It’s not about the budget; it’s the economy
Published 7:29 am Friday, January 8, 2010
Last month, Minnesota got bad budget news. It wasn’t a surprise — but it was still hard to hear. We are facing a $1.2 billion deficit for the 2010-2011 budget cycle, on top of $5.4 billion we already knew we’d be facing in 2012 and 2013. Seventy percent of the 2010-2011 figure is due to lower-than-expected income tax receipts. This means that in the upcoming legislative session, Gov. Pawlenty and DFL lawmakers will face stark choices in balancing the state’s budget.
As we reflect on the past decade, two less-than-stellar facts stare back at us. One: Minnesota has lost jobs. Two: state government has become less efficient, even as our governor has tried to shame local-government leaders, who have made drastic cuts, into “living within their means.”
It’s a concept worth thinking about — “living within our means.” It’s particularly interesting given that we also frequently hear from far-right conservative leaders — including those Republicans seeking the governor’s job this year — that government should be run more like a business.

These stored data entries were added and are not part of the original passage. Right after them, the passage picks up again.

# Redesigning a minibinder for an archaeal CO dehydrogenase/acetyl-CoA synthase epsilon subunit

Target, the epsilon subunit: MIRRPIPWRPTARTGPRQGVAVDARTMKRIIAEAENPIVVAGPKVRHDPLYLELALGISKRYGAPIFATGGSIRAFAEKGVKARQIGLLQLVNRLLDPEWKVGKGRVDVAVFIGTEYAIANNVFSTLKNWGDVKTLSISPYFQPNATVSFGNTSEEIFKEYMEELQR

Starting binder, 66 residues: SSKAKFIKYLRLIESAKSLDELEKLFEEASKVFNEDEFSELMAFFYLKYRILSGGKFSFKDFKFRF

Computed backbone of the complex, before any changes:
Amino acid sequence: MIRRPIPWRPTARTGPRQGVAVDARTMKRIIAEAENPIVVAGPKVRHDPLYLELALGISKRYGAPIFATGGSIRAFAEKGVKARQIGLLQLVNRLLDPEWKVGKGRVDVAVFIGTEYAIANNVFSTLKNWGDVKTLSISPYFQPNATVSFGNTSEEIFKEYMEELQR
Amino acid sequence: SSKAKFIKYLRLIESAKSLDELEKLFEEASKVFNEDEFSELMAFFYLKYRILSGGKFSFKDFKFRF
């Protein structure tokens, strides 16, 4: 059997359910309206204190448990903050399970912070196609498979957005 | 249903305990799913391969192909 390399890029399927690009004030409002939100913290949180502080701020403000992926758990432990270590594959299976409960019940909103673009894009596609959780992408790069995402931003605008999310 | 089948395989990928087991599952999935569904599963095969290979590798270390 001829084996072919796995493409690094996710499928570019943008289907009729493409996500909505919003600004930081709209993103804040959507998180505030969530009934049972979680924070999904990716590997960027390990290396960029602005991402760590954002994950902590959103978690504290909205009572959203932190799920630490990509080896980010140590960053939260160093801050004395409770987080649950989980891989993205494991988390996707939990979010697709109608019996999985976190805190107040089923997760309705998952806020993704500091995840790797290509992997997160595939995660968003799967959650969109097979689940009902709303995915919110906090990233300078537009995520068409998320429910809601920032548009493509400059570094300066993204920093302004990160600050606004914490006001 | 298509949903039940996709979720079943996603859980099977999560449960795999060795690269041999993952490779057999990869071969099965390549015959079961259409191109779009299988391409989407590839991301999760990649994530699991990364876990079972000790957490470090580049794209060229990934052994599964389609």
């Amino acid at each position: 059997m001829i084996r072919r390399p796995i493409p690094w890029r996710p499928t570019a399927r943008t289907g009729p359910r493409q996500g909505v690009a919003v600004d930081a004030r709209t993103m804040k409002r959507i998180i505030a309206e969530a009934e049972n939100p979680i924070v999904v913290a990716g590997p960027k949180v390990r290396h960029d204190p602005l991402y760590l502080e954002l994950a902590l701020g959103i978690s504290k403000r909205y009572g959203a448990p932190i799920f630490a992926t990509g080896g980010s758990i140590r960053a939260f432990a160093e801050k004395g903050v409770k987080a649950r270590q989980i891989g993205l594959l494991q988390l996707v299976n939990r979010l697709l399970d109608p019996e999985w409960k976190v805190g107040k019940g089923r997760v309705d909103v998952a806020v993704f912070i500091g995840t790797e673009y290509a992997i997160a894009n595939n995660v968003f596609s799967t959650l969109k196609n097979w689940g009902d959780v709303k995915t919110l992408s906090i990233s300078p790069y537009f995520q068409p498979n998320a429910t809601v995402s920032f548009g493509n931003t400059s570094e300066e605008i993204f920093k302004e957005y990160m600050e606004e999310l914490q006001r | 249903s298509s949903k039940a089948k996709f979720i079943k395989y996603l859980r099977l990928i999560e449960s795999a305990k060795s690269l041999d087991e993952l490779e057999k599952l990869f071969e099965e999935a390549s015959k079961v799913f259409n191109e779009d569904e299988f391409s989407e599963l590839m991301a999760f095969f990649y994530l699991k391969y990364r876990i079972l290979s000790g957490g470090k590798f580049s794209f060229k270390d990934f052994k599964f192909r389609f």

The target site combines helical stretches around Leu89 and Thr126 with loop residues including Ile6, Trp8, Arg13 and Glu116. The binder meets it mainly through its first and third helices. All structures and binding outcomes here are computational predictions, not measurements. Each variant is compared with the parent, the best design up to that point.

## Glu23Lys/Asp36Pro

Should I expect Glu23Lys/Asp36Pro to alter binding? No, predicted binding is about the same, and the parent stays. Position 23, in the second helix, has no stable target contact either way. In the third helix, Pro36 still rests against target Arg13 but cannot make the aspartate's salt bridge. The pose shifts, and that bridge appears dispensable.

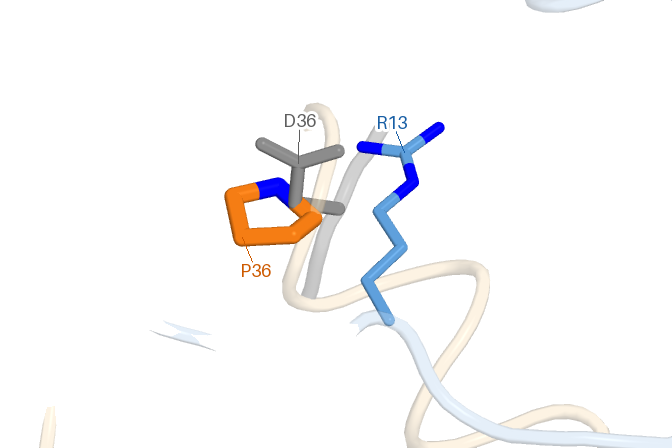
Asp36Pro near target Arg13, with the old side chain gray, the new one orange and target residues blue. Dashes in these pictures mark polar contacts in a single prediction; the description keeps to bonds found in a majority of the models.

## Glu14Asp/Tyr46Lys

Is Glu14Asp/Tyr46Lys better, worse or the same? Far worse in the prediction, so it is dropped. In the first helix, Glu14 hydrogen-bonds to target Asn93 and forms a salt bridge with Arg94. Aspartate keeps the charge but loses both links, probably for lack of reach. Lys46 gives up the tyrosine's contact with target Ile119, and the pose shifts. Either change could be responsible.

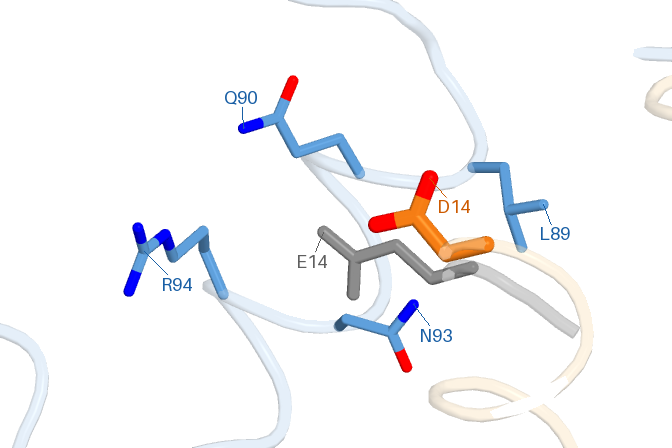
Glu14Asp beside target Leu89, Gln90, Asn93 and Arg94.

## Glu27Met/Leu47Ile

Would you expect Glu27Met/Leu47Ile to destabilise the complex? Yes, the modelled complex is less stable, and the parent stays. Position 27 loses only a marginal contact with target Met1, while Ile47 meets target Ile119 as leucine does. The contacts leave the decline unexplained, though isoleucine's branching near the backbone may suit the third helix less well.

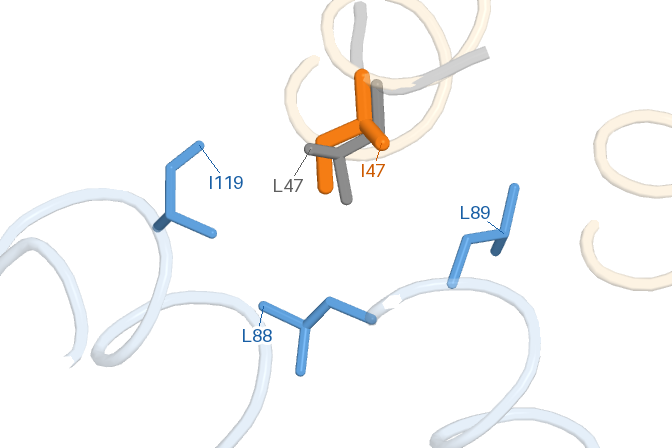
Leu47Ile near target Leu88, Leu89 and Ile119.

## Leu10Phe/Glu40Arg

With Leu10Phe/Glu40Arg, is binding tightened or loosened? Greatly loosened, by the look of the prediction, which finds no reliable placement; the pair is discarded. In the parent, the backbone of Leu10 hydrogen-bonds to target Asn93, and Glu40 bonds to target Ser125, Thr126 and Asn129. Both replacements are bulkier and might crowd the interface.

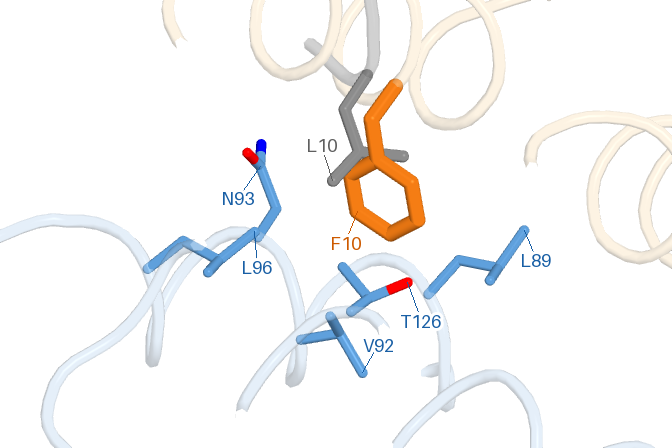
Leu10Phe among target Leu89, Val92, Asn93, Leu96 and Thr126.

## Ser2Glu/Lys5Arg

No visionary businessperson looks at their work as a zero-sum game. They seek to create new markets and new customers in order to expand their business’s potential over time, not merely duke it out with competitors for finite dollars in a finite market. They seek, as former venture capitalist Andy Rachleff said, to grow the pie, not just their slice.
We cannot simply tax our way out of our deficit nor cut our way out of it; we must grow our way out of it. To solve our state’s budget problems, we need to grow the pie in Minnesota — in other words, grow our state’s economy and grow opportunity for all Minnesotans. It’s time to stop staggering from budget deficit to budget deficit and start looking at how to grow our economy so that we once again enjoy surpluses.
According to State Economist Tom Stinson, Minnesota faces a long-term structural deficit, resulting primarily from slowing revenue growth that is in turn the result of our aging population and high unemployment. It’s simple, really: When fewer people are working, fewer people are paying taxes. This means less money in the state’s coffers to fund things we all count on: road repairs, snow plowing, public schools, fire services.
I believe Minnesota can become a leader in the new clean energy economy. This has been my mantra for the past 11 months as I have spent time in communities all over the state. We should be manufacturing and installing thousands of new wind turbines. We should be leading the development of next generation ethanol and biomass. We should be installing super-efficient geothermal heating and cooling systems in public buildings. We should be harnessing the sun.
(It surprises some, but even with our dark and chilly winters, Minnesota is still one of the top 10 states in the nation for solar energy.)
We should be embarking on weatherization efforts that will not only create thousands of jobs but also save us untold sums on energy costs. These initiatives will create jobs and economic opportunity in every corner of Minnesota.
This is not about creating state subsidies. This is about harnessing our economic power. Every month when we pay our heating, cooling or electric bills, hundreds of millions of dollars leave the state. We pay for Middle East oil, Texas natural gas and Montana coal. We should follow the rule of all strong businesses and pay ourselves first.
Minnesotans are not clamoring for less health care or poorer schools — what they want is a vision of a state that works and a path to making that vision a reality. Unfortunately, while experts agree that we cannot simply make cuts nor raise taxes enough to solve our state’s budget problems, our current leadership has a history of rejecting sound advice in favor of sound-byte “solutions” and far-right ideology — and appears poised to do the same this time around.
Wages have declined for three quarters. Employment has fallen more than forecast. And state and local governments take a smaller portion of Minnesotans’ income now than at any time in the last 15 years. We’re fighting for a smaller piece of a shrinking pie.
We’ve just entered a new year. Let’s resolve that this year, we’re going to dedicate ourselves to truly solving our budget problems by baking a pie big enough so that all Minnesotans can have some.
Matt Entenza is the former DFL House leader and is a candidate for governor.